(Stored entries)
#####
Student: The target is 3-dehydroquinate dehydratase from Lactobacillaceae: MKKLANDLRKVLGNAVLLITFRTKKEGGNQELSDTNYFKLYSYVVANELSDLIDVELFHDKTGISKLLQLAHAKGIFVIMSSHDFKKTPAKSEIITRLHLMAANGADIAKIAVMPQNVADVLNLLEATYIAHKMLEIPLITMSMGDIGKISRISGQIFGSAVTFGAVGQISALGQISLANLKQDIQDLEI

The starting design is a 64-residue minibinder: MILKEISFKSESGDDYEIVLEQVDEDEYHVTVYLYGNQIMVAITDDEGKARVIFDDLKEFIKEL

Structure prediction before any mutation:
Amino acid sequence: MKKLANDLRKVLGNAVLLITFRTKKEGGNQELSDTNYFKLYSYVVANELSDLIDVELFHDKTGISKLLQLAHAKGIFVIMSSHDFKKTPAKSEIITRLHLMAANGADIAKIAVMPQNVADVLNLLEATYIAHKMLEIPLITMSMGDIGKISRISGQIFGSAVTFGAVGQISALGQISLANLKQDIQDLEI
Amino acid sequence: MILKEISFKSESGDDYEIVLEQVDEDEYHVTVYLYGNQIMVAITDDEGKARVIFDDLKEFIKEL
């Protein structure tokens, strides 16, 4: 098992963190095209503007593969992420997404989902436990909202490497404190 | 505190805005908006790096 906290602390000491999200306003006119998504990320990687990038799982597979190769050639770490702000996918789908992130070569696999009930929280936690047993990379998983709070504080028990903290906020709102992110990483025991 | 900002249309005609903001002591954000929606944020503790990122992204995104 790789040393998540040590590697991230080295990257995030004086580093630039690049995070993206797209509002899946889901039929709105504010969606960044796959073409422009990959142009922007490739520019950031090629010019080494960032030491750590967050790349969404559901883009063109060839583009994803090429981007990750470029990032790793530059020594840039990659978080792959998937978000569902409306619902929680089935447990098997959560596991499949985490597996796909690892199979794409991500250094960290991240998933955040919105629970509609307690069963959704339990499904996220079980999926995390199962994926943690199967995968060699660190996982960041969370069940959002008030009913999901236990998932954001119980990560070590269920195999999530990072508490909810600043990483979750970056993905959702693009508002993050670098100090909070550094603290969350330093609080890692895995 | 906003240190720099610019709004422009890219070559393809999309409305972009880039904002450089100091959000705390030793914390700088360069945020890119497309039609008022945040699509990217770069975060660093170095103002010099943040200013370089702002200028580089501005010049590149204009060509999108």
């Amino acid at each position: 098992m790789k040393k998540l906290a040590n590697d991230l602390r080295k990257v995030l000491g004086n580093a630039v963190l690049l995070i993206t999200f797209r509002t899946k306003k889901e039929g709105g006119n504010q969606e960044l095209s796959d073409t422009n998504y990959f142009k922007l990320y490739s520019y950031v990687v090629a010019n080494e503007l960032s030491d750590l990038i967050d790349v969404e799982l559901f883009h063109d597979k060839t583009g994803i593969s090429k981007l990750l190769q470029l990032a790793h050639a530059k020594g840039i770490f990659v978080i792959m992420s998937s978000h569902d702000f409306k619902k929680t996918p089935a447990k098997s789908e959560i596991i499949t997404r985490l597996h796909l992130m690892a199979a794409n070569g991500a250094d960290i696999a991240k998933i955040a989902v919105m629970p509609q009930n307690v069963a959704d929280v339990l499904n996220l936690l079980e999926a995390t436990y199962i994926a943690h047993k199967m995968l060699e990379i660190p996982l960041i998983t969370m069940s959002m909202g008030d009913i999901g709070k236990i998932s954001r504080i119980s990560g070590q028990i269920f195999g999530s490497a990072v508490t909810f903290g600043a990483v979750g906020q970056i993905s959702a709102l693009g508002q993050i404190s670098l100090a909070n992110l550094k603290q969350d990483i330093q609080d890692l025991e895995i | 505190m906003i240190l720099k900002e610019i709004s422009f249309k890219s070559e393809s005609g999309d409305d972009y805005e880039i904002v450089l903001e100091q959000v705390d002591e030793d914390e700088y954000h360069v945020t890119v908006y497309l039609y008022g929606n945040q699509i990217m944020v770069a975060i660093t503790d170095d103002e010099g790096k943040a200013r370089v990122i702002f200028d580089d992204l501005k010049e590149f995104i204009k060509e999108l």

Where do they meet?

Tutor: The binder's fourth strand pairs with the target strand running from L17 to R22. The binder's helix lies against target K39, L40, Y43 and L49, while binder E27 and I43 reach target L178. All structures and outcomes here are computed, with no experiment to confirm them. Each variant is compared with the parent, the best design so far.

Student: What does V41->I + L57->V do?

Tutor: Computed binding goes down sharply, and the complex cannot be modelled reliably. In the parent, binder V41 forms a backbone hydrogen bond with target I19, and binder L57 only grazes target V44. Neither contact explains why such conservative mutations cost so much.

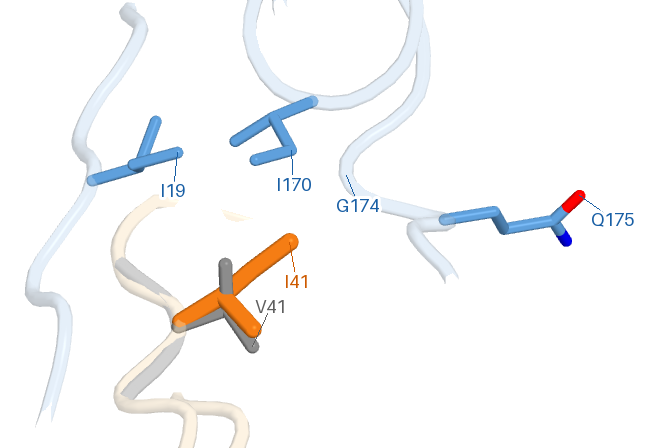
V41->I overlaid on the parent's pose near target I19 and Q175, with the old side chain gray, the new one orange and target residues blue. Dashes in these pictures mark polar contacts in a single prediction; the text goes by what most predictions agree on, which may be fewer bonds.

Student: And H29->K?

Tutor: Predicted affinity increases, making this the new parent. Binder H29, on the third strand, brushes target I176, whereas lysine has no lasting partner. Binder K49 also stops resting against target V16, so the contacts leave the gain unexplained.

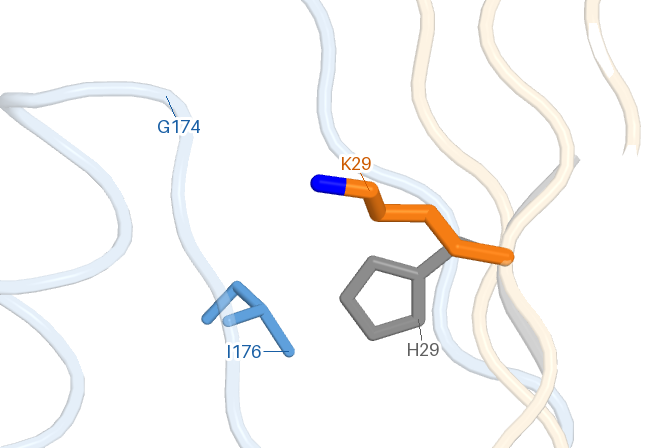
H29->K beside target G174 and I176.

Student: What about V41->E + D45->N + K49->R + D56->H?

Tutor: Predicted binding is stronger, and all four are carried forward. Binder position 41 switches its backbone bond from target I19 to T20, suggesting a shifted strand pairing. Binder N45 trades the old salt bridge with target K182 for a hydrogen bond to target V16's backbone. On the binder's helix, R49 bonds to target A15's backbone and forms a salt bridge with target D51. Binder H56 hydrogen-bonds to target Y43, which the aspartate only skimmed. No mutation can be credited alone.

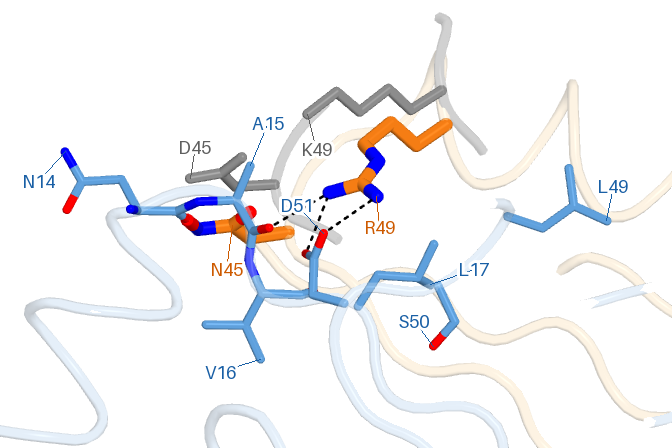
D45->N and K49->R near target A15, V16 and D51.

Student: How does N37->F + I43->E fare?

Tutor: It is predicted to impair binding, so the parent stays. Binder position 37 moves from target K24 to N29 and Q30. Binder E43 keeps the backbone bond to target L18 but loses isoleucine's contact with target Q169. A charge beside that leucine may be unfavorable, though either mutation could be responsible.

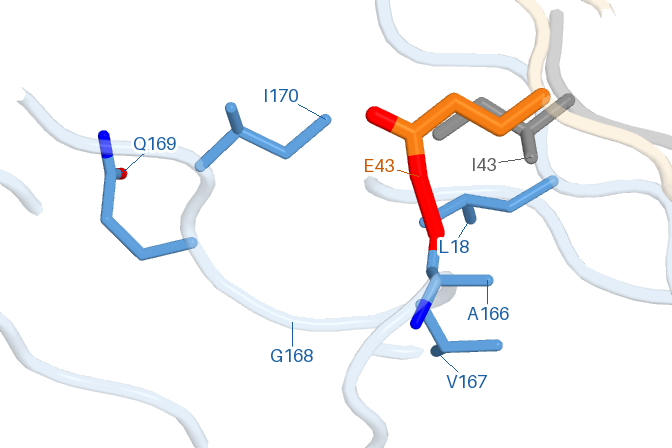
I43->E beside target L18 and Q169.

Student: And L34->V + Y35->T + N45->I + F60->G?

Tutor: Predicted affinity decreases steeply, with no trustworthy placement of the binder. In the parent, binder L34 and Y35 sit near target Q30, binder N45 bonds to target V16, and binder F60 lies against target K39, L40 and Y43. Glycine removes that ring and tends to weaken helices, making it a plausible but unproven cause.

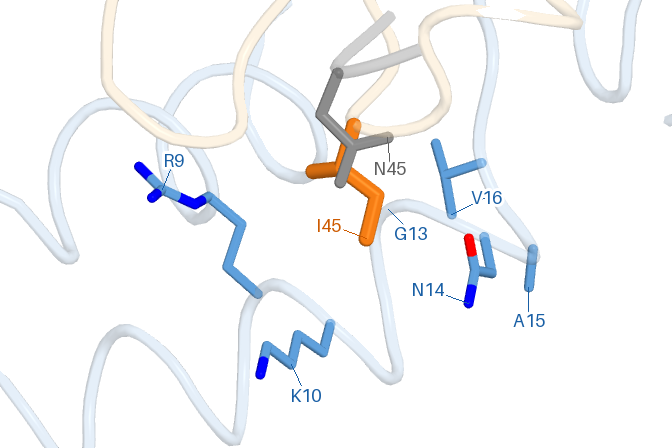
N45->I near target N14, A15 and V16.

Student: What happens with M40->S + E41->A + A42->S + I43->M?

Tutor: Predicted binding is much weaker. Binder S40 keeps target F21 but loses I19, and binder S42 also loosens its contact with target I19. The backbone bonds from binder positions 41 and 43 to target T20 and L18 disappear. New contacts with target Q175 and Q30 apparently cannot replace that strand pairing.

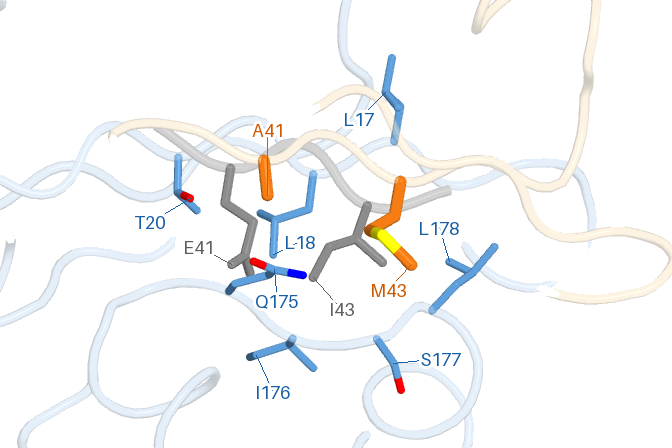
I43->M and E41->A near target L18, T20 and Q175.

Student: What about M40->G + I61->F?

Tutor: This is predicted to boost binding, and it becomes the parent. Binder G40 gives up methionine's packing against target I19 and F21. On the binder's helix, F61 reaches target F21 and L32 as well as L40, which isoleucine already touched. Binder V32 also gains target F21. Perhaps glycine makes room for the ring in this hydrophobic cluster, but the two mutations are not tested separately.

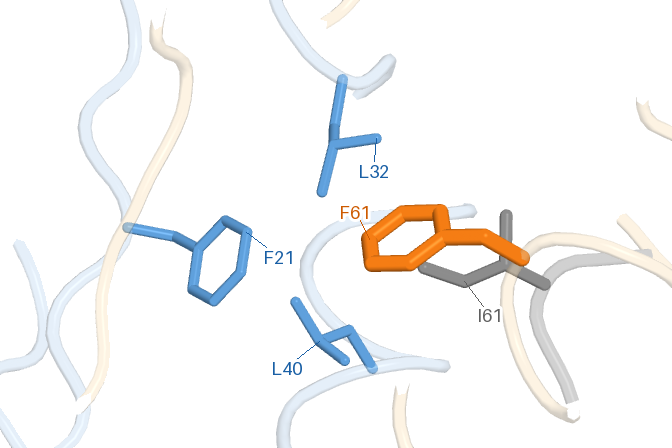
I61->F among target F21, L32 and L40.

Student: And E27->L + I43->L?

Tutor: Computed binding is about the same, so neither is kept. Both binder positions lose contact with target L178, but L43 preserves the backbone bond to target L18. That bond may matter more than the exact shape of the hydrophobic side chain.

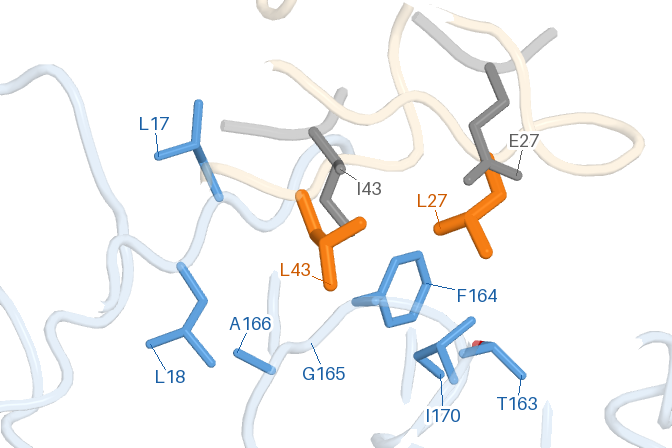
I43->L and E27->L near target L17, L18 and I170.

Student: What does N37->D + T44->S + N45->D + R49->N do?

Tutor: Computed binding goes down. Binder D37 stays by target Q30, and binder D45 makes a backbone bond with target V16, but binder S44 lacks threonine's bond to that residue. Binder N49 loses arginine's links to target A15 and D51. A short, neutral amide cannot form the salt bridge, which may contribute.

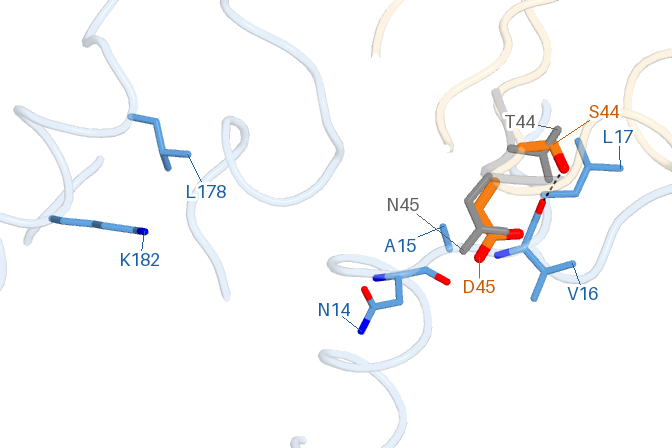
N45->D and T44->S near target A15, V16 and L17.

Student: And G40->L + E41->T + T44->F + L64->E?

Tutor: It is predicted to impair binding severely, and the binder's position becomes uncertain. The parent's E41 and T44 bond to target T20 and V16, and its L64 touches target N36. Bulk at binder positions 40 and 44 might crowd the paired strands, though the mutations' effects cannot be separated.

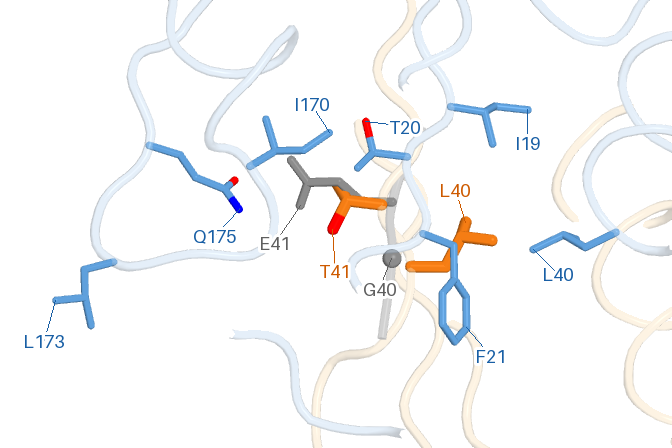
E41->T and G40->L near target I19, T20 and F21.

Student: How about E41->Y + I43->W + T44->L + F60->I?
#####
◆ Work order:
The answer consists of every line above in which the word "does" occurs.

◆ Exercise solution:
Student: What does V41->I + L57->V do?
Student: How does N37->F + I43->E fare?
Student: What does N37->D + T44->S + N45->D + R49->N do?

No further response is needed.